-- Opening Marker --
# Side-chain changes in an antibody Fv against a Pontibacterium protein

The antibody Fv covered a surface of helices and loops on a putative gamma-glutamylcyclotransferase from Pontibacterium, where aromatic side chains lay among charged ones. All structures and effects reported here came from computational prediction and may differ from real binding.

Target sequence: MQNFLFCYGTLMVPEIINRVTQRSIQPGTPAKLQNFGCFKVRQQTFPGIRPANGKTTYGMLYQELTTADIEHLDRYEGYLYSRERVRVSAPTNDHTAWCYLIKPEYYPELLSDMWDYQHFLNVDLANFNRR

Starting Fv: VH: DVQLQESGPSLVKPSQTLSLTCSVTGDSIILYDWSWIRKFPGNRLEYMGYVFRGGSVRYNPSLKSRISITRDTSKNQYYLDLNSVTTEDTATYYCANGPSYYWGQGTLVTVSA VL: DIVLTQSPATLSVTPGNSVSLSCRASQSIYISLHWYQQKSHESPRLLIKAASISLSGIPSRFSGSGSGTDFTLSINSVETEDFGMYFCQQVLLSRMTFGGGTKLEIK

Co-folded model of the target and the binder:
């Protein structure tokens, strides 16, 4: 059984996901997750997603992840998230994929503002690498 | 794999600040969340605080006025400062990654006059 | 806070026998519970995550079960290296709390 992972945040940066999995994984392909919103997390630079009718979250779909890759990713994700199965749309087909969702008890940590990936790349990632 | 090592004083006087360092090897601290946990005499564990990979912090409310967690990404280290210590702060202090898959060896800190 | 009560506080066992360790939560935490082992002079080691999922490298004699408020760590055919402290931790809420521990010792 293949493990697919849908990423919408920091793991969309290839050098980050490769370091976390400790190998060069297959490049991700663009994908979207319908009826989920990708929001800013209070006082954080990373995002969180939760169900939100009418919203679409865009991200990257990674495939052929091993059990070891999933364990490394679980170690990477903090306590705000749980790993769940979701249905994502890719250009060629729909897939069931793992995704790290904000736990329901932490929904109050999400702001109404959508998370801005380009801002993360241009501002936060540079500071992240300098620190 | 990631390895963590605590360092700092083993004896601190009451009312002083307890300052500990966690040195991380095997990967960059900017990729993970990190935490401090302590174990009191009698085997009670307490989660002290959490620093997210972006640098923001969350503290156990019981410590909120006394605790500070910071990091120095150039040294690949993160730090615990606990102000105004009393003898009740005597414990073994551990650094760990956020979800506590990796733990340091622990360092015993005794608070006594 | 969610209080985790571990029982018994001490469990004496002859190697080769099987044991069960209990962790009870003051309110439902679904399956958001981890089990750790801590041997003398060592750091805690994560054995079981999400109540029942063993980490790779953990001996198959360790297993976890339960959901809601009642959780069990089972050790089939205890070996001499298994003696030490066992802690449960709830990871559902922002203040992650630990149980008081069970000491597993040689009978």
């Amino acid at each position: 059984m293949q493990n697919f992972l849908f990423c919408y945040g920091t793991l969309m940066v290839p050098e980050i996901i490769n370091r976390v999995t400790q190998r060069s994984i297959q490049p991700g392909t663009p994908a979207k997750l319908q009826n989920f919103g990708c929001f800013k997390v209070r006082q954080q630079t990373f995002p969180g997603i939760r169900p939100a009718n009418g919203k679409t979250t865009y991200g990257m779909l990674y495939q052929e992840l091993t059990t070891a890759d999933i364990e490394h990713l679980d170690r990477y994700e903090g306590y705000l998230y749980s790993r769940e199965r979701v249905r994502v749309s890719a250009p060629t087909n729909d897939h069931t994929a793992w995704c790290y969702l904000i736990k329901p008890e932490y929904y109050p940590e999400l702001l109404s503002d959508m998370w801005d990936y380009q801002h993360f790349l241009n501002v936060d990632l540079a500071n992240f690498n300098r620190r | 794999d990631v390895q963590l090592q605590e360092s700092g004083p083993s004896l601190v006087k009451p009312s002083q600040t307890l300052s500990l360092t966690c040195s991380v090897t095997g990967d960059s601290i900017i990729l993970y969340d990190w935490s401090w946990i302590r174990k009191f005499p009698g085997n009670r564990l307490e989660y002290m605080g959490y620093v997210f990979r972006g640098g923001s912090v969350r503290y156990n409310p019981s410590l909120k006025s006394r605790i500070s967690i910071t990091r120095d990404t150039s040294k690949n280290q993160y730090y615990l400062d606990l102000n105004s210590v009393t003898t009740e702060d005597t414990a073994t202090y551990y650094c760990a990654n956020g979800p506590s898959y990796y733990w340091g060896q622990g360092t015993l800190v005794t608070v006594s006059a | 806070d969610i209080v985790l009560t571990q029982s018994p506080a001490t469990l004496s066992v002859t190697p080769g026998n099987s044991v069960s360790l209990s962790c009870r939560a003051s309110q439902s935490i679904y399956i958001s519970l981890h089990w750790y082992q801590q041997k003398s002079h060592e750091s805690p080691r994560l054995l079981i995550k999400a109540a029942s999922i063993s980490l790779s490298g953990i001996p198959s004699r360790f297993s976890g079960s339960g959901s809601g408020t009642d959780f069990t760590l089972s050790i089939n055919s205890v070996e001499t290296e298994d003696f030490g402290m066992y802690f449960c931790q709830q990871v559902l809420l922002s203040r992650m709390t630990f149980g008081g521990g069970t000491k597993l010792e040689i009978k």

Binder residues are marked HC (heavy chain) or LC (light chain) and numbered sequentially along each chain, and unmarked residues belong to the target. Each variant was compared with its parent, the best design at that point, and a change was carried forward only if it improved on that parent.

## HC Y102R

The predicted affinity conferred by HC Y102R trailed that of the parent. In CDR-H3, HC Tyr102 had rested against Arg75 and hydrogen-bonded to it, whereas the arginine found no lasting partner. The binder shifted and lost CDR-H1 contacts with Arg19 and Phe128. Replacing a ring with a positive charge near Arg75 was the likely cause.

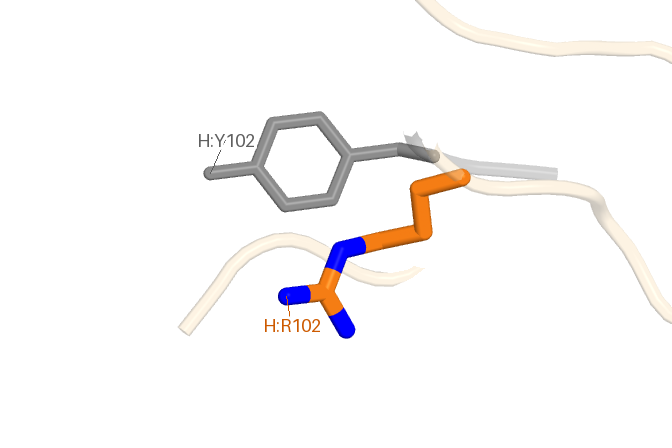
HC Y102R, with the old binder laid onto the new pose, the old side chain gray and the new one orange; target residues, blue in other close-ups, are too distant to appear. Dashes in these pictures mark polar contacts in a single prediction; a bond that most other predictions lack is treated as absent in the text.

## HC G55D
-- Closing Marker --
Beginning with the line holding "Binder residues are" and ending with the line holding "## HC Y102R", write out the stretch of material above exactly; add no further lines.

> [TASK ANSWER]
Binder residues are marked HC (heavy chain) or LC (light chain) and numbered sequentially along each chain, and unmarked residues belong to the target. Each variant was compared with its parent, the best design at that point, and a change was carried forward only if it improved on that parent.

## HC Y102R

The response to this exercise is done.